▶ _Data in this exercise_:
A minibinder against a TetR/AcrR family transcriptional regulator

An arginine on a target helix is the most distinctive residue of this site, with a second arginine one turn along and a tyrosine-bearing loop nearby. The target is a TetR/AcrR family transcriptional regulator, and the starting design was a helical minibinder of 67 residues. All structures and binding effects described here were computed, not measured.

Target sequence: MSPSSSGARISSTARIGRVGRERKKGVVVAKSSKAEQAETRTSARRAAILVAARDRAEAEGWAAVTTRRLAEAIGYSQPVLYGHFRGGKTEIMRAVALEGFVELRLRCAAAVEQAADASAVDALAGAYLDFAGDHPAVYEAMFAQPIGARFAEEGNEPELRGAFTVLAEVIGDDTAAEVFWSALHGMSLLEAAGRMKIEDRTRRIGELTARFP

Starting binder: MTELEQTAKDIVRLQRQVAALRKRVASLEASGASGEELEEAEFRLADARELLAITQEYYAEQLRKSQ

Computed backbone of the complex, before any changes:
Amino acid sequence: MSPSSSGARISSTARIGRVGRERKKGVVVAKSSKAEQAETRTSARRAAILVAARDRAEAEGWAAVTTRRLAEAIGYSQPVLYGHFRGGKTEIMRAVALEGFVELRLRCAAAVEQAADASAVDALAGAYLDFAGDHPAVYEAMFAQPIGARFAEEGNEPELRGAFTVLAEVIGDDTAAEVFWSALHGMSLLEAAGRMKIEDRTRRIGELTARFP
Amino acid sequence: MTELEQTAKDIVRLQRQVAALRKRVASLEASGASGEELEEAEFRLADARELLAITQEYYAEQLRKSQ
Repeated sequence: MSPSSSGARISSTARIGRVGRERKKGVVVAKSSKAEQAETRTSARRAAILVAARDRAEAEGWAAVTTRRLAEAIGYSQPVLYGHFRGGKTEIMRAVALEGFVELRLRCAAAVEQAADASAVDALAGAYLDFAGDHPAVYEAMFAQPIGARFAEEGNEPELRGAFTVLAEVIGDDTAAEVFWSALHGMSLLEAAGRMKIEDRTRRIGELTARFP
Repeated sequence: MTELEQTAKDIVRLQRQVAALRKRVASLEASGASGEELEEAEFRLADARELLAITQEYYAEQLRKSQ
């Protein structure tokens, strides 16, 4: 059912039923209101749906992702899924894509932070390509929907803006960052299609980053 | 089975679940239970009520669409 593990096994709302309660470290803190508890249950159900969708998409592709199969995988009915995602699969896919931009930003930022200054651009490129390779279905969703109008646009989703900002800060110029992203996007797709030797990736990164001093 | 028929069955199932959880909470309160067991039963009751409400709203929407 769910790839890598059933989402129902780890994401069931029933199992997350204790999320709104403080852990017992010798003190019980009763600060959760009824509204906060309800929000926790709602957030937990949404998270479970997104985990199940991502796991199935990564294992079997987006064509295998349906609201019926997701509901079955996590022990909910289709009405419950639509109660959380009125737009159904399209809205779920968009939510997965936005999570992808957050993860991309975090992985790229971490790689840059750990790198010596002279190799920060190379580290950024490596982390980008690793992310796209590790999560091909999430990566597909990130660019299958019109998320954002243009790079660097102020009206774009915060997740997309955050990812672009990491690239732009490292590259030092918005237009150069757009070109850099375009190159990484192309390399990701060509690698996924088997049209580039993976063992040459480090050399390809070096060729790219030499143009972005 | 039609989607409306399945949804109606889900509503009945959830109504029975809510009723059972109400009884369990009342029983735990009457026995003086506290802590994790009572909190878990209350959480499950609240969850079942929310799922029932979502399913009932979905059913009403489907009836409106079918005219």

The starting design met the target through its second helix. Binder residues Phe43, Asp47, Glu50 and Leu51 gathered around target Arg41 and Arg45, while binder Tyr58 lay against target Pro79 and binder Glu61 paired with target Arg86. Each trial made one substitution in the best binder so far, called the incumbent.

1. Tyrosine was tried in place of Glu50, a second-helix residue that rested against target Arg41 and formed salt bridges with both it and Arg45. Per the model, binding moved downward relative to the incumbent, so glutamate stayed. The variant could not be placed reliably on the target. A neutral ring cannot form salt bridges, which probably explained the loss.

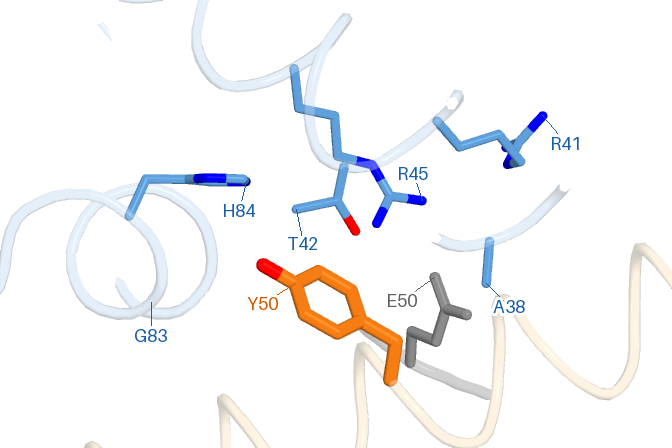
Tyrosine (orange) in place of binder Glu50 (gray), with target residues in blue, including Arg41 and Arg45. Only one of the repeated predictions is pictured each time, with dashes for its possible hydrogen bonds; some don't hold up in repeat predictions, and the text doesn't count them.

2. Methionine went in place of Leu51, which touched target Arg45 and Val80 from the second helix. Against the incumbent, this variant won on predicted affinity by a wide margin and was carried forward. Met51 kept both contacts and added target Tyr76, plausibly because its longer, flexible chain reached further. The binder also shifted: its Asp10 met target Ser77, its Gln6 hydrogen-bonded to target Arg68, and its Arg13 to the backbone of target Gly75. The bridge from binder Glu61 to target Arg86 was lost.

▶ _Try it_: Return every entry word for word, leaving the pictures out.

▶ _Response to the task_:
A minibinder against a TetR/AcrR family transcriptional regulator

An arginine on a target helix is the most distinctive residue of this site, with a second arginine one turn along and a tyrosine-bearing loop nearby. The target is a TetR/AcrR family transcriptional regulator, and the starting design was a helical minibinder of 67 residues. All structures and binding effects described here were computed, not measured.

Target sequence: MSPSSSGARISSTARIGRVGRERKKGVVVAKSSKAEQAETRTSARRAAILVAARDRAEAEGWAAVTTRRLAEAIGYSQPVLYGHFRGGKTEIMRAVALEGFVELRLRCAAAVEQAADASAVDALAGAYLDFAGDHPAVYEAMFAQPIGARFAEEGNEPELRGAFTVLAEVIGDDTAAEVFWSALHGMSLLEAAGRMKIEDRTRRIGELTARFP

Starting binder: MTELEQTAKDIVRLQRQVAALRKRVASLEASGASGEELEEAEFRLADARELLAITQEYYAEQLRKSQ

Computed backbone of the complex, before any changes:
Amino acid sequence: MSPSSSGARISSTARIGRVGRERKKGVVVAKSSKAEQAETRTSARRAAILVAARDRAEAEGWAAVTTRRLAEAIGYSQPVLYGHFRGGKTEIMRAVALEGFVELRLRCAAAVEQAADASAVDALAGAYLDFAGDHPAVYEAMFAQPIGARFAEEGNEPELRGAFTVLAEVIGDDTAAEVFWSALHGMSLLEAAGRMKIEDRTRRIGELTARFP
Amino acid sequence: MTELEQTAKDIVRLQRQVAALRKRVASLEASGASGEELEEAEFRLADARELLAITQEYYAEQLRKSQ
Repeated sequence: MSPSSSGARISSTARIGRVGRERKKGVVVAKSSKAEQAETRTSARRAAILVAARDRAEAEGWAAVTTRRLAEAIGYSQPVLYGHFRGGKTEIMRAVALEGFVELRLRCAAAVEQAADASAVDALAGAYLDFAGDHPAVYEAMFAQPIGARFAEEGNEPELRGAFTVLAEVIGDDTAAEVFWSALHGMSLLEAAGRMKIEDRTRRIGELTARFP
Repeated sequence: MTELEQTAKDIVRLQRQVAALRKRVASLEASGASGEELEEAEFRLADARELLAITQEYYAEQLRKSQ
């Protein structure tokens, strides 16, 4: 059912039923209101749906992702899924894509932070390509929907803006960052299609980053 | 089975679940239970009520669409 593990096994709302309660470290803190508890249950159900969708998409592709199969995988009915995602699969896919931009930003930022200054651009490129390779279905969703109008646009989703900002800060110029992203996007797709030797990736990164001093 | 028929069955199932959880909470309160067991039963009751409400709203929407 769910790839890598059933989402129902780890994401069931029933199992997350204790999320709104403080852990017992010798003190019980009763600060959760009824509204906060309800929000926790709602957030937990949404998270479970997104985990199940991502796991199935990564294992079997987006064509295998349906609201019926997701509901079955996590022990909910289709009405419950639509109660959380009125737009159904399209809205779920968009939510997965936005999570992808957050993860991309975090992985790229971490790689840059750990790198010596002279190799920060190379580290950024490596982390980008690793992310796209590790999560091909999430990566597909990130660019299958019109998320954002243009790079660097102020009206774009915060997740997309955050990812672009990491690239732009490292590259030092918005237009150069757009070109850099375009190159990484192309390399990701060509690698996924088997049209580039993976063992040459480090050399390809070096060729790219030499143009972005 | 039609989607409306399945949804109606889900509503009945959830109504029975809510009723059972109400009884369990009342029983735990009457026995003086506290802590994790009572909190878990209350959480499950609240969850079942929310799922029932979502399913009932979905059913009403489907009836409106079918005219």

The starting design met the target through its second helix. Binder residues Phe43, Asp47, Glu50 and Leu51 gathered around target Arg41 and Arg45, while binder Tyr58 lay against target Pro79 and binder Glu61 paired with target Arg86. Each trial made one substitution in the best binder so far, called the incumbent.

1. Tyrosine was tried in place of Glu50, a second-helix residue that rested against target Arg41 and formed salt bridges with both it and Arg45. Per the model, binding moved downward relative to the incumbent, so glutamate stayed. The variant could not be placed reliably on the target. A neutral ring cannot form salt bridges, which probably explained the loss.

Tyrosine (orange) in place of binder Glu50 (gray), with target residues in blue, including Arg41 and Arg45. Only one of the repeated predictions is pictured each time, with dashes for its possible hydrogen bonds; some don't hold up in repeat predictions, and the text doesn't count them.

2. Methionine went in place of Leu51, which touched target Arg45 and Val80 from the second helix. Against the incumbent, this variant won on predicted affinity by a wide margin and was carried forward. Met51 kept both contacts and added target Tyr76, plausibly because its longer, flexible chain reached further. The binder also shifted: its Asp10 met target Ser77, its Gln6 hydrogen-bonded to target Arg68, and its Arg13 to the backbone of target Gly75. The bridge from binder Glu61 to target Arg86 was lost.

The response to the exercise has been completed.